Conventional ultrafine-grains can generate high strength in Mg alloys, but significant tradeoff of corrosion resistance due to inclusion of a large number of non-equilibrium grain boundaries. Herein, an ultrafine-grain structure consisting of dense ultrafine twins is prepared, yielding a high strength up to 469 MPa and decreasing the corrosion rate by one order of magnitude. Generally, the formation of dense ultrafine twins in Mg alloys is rather difficult, but a carefully designed multi-directional compression treatment effectively stimulates twinning nucleation within twins and refines grain size down to 300 nm after 12-passes compressions. Grain-refinement by low-energy twins not only circumvents the detrimental effects of non-equilibrium grain boundaries on corrosion resistance, but also alters both the morphology and distribution of precipitates. Consequently, micro-galvanic corrosion tendency decreases, and severe localized corrosion is suppressed completely. This technique has a high commercial viability as it can be readily implemented in industrial production.

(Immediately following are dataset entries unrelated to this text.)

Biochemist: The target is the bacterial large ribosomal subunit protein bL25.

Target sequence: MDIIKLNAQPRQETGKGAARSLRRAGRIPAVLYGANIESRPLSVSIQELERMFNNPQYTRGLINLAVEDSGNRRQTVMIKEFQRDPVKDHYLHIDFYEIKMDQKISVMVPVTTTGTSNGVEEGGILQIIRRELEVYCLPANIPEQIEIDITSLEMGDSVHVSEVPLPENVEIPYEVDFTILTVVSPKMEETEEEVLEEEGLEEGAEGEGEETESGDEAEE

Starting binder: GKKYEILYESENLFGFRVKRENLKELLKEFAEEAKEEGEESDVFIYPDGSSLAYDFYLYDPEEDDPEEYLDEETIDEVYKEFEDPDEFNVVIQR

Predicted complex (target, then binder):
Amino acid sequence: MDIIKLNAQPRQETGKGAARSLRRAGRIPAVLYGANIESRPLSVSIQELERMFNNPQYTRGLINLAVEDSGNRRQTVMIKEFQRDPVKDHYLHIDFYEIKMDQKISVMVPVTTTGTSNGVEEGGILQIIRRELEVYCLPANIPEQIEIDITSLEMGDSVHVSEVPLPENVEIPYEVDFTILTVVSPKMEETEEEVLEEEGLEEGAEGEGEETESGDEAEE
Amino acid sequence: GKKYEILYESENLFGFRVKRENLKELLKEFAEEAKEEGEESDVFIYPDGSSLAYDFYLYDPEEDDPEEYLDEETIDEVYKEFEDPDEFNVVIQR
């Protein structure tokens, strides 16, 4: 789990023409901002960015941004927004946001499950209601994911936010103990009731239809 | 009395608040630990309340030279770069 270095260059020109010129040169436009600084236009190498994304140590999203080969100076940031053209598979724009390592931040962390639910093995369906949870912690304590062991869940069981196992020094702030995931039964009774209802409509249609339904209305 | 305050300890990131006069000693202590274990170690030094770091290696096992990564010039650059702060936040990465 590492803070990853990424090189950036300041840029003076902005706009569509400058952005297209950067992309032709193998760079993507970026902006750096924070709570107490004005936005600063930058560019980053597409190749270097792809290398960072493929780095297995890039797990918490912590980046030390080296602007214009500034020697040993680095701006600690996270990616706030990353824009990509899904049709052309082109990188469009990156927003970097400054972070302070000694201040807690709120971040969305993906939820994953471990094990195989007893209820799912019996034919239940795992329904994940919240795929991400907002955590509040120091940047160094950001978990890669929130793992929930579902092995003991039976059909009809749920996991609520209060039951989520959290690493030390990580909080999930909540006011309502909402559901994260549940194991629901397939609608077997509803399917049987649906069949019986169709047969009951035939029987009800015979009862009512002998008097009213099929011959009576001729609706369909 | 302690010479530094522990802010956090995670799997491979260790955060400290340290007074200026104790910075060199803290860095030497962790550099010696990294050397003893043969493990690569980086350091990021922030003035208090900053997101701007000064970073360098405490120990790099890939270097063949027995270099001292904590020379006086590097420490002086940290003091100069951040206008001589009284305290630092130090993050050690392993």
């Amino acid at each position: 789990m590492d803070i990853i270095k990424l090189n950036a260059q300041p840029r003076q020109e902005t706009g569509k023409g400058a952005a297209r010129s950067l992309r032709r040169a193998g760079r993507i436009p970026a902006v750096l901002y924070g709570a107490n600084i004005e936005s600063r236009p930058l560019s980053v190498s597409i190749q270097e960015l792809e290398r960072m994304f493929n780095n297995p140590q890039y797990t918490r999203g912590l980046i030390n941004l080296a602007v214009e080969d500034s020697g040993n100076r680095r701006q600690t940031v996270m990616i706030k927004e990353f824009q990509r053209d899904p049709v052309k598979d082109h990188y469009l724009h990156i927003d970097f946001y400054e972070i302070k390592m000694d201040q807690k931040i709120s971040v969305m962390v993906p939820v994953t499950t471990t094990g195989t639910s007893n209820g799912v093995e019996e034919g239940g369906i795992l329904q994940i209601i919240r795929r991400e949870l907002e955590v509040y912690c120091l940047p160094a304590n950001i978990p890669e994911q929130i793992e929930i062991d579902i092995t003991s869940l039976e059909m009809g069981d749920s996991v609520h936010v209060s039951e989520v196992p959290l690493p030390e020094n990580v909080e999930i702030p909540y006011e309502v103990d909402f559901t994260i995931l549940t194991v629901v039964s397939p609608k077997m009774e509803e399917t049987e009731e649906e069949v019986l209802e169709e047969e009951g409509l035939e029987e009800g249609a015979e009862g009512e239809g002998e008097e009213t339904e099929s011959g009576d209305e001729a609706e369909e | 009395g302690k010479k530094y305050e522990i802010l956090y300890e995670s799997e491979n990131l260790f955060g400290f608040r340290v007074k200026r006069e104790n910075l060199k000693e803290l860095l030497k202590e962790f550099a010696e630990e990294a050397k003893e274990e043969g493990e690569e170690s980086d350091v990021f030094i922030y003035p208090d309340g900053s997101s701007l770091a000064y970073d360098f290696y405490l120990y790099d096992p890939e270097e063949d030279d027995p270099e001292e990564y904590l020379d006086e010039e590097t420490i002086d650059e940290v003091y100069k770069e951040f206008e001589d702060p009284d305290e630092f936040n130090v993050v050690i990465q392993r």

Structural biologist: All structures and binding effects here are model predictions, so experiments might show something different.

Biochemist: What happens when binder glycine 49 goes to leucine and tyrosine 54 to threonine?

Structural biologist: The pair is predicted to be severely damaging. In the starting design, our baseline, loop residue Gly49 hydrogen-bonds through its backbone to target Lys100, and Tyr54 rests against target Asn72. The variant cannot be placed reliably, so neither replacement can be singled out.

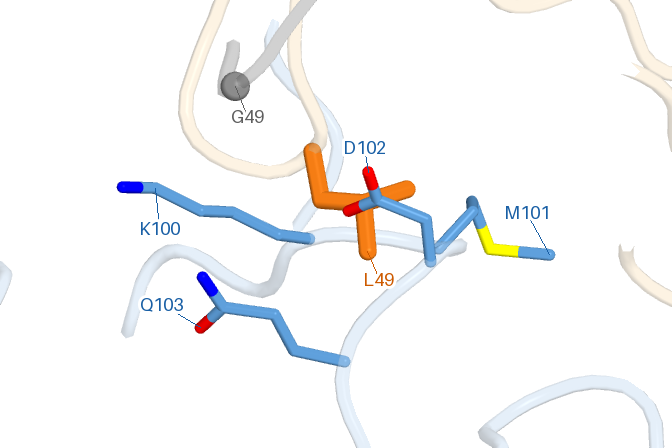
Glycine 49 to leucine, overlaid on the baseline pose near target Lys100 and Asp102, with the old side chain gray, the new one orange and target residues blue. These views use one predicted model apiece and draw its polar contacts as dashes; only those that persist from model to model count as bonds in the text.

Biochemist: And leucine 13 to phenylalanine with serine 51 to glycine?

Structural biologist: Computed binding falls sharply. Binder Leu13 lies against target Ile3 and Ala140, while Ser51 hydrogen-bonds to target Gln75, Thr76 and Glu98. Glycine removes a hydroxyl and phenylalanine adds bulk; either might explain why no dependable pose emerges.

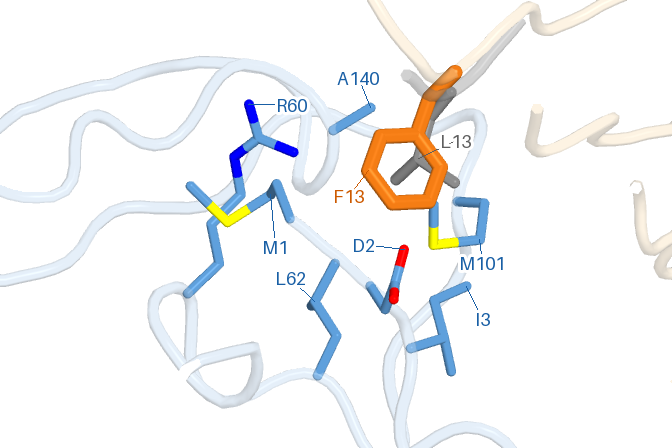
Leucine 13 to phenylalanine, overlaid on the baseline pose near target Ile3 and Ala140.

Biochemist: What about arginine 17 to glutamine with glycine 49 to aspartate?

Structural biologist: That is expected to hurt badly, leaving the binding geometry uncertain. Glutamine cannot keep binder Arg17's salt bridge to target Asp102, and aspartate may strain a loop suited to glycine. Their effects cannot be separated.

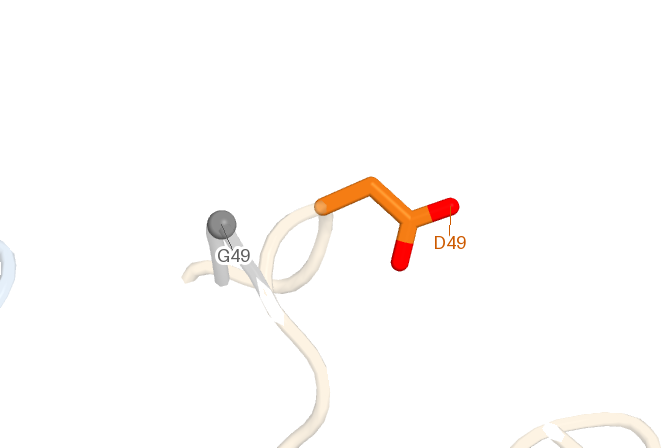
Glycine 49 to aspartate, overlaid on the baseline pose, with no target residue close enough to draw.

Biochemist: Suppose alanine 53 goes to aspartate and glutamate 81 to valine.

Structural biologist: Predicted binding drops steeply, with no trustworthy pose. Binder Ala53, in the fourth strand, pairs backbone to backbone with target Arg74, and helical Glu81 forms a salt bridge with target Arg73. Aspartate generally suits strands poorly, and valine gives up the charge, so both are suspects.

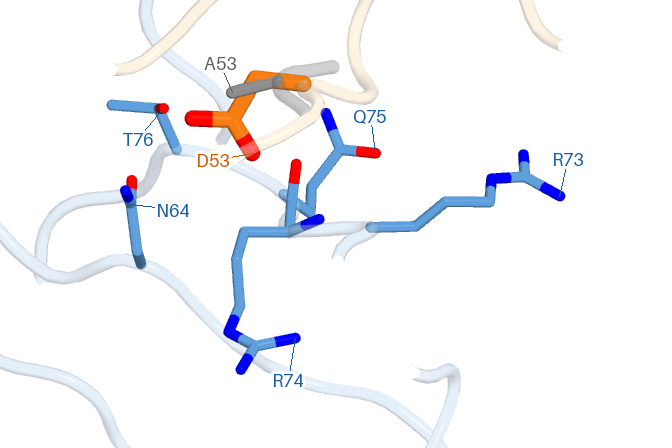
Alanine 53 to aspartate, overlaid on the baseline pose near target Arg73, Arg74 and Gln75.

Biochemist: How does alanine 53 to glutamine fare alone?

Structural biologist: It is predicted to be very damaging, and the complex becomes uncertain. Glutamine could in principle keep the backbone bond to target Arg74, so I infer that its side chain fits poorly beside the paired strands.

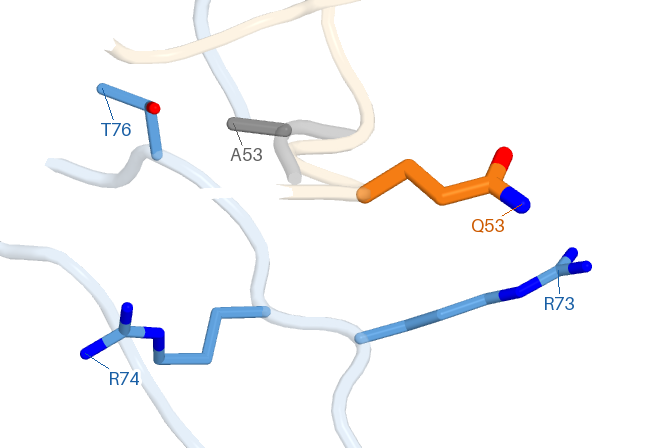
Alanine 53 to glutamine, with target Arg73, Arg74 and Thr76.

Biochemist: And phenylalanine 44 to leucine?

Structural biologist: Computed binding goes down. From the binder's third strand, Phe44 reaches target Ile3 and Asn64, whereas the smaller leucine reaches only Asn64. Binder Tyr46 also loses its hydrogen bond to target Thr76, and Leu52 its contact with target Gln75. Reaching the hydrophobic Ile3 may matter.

传统的超细晶粒可以在镁合金中产生高强度，但由于包含大量非平衡晶界，因此在耐腐蚀性方面有显着的权衡。在此，制备了由致密超细孪晶组成的超细晶粒结构，强度高达 469 MPa，腐蚀速率降低一个数量级。通常，在镁合金中形成致密的超细孪晶是相当困难的，但精心设计的多向压缩处理有效地刺激了孪晶内的孪晶形核，并在 12 道次压缩后将晶粒尺寸细化到 300 nm。低能孪晶的晶粒细化不仅避免了非平衡晶界对耐蚀性的不利影响，但也会改变沉淀物的形态和分布。因此，微电偶腐蚀倾向降低，严重的局部腐蚀被完全抑制。该技术具有很高的商业可行性，因为它可以很容易地在工业生产中实施。